Where hackles rose and conversation wobbled was over race. Not only with the Irish although others were better at hiding it from us.

Stay away from downtown, said one friendly guide after another. Don’t go into the centre if you don’t have to. Random violence there, dangerous even by daylight.

Belfast conditioning suggested this was exaggeration and said go and have a look. It turned out that downtown was, sort of, black.

Very black after Belfast. New Haven’s residents of colour did not reside in the newspaper district but they did trek in and out of the centre.

Yale, the city’s pride and joy (with starkly contrasting perimeter of low-income ‘projects’) was not in 1981 very joyous for or at all familiar to ‘minorities.’ Drugs and related crime, that was more of a ‘minority’ thing.

This caused a bit of culture shock after years reporting back home on ‘minority’, that is, Catholic disadvantage. We found no more mixing than at home, small sign of inter-race friendship.

Raise the subject on social occasions and you chilled the mood, checked the flow. In Irish-American company tempers bubbled up. How would we know anything about another race, this different society?

Years later, an otherwise open-minded editor in a British journal prepared, slowly, to print that a Troubles settlement might need to recognise Britain had left an uneven playing-field in the north of Ireland, a society split on sectarian though perfectly rational lines.

But he became ratty at incidental mention of a persistent divide in his own country. He was American of migrant stock, but dismissive of race memories.

He was shocked to discover how segregated Northern Ireland was in housing and schooling. He wouldn’t have it that so was the US. Racism was a faded problem, an old story.

The other day a (London) Times article by another senior staffer from the American’s outfit rued the lasting social effects of private education. Her children had begun to regret that they found themselves socialising at university, almost exclusively, with students from their own kind of schools.

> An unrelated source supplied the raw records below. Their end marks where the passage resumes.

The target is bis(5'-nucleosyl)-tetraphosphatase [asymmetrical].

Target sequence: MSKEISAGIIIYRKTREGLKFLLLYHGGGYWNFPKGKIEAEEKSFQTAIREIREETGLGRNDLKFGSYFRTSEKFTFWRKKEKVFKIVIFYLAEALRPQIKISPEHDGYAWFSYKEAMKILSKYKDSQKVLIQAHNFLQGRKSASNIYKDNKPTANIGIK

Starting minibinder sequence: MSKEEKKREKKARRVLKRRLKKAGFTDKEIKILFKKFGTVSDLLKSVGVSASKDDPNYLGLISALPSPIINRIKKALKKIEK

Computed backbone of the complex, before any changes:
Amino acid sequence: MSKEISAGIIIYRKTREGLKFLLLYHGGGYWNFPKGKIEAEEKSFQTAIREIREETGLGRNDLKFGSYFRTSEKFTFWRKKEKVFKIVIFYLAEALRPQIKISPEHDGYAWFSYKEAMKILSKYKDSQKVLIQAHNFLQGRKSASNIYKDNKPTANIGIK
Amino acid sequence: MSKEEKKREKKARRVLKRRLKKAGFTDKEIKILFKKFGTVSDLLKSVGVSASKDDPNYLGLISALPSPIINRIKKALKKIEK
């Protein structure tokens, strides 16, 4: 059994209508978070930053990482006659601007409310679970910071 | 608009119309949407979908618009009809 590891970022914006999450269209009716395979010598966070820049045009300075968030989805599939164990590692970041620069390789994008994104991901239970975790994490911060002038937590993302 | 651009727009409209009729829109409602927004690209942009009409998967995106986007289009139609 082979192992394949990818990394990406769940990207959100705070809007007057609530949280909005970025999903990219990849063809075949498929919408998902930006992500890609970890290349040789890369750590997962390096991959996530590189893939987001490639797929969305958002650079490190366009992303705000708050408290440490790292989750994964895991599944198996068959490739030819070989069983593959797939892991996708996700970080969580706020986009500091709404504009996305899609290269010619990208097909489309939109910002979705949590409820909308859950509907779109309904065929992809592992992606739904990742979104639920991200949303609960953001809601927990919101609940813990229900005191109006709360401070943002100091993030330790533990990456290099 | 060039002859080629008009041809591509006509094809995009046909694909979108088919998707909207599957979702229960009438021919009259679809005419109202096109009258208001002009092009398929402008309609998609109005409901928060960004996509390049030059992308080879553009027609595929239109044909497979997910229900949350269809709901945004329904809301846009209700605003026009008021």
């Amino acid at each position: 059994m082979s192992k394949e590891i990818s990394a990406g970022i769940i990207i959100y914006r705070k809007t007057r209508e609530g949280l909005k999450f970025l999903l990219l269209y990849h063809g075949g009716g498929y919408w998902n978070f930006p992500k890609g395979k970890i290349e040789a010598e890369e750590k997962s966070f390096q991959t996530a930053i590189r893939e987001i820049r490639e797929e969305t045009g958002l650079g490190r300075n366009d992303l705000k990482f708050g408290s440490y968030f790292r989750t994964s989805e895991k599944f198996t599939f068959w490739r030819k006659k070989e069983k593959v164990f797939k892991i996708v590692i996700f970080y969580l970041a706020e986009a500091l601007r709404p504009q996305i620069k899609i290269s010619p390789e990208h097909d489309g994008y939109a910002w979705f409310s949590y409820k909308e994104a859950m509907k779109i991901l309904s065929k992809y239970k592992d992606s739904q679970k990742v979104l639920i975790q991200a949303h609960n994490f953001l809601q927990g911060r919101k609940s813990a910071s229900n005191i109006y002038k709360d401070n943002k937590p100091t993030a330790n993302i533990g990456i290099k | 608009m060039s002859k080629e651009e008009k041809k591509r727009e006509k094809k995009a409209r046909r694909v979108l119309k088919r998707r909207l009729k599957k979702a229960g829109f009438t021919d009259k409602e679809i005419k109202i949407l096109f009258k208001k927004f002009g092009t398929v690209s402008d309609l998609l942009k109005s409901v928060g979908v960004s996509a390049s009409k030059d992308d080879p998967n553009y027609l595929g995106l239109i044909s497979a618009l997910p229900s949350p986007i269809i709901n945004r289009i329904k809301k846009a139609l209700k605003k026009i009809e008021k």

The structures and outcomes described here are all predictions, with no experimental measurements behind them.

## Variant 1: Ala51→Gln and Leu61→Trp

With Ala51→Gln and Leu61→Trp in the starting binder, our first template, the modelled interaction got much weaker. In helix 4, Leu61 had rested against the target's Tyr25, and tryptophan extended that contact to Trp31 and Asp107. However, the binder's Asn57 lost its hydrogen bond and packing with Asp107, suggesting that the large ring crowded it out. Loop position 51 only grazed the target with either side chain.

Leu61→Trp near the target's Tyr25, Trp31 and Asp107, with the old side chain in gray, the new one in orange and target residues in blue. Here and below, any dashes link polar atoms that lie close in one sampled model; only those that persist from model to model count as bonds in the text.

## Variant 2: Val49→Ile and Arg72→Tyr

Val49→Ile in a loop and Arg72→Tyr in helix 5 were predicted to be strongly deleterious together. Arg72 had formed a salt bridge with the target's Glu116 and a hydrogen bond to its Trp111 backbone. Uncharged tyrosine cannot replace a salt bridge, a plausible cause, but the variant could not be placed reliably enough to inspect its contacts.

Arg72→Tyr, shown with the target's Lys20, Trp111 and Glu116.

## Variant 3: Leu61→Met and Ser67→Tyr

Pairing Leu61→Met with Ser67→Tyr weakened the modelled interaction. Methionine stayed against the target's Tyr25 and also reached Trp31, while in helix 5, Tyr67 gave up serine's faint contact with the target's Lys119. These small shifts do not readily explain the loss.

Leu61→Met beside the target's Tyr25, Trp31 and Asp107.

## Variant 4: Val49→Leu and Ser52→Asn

The article began with a throwaway regret that the writer had been ‘forced’ to choose private education by the state of British education.

There was zilch recognition that choosing and thus maintaining private education might help to blight the system.

Segregation by class as well as race – at least we don’t have that. We do, of course. We call it the grammar school system, or selective education, a clue in the adjective.

At the height of the Troubles when British journalists arrived one vexation was their scorn for segregated education. A considerable number professed shock at our separate communities, but our schools explained that.

We were a prejudiced shower; no wonder we had Troubles. But many, like the lofty publication that hired the American - and the rueful mother of university students who only hang out with others schooled like themselves - matched distaste for our segregation with admiration for our grammar schools.

Maybe not enough of us relayed the downside of selection; secondary schools robbed of teaching talent, resources, self-esteem, the divide inside communities that came as children hit 11+. ‘After this exam some of you are headed for university and the rest of you will be digging ditches’ as a teacher in the late 1950s put it to a class of Belfast boys.

‘True, I never saw most of that class again’, says an academic high-achiever who went on to teach, then lecture.

Compulsory inter-marriage might be just the thing. Though the Balkans are a reminder that integration doesn’t always put division, and racism, to sleep forever.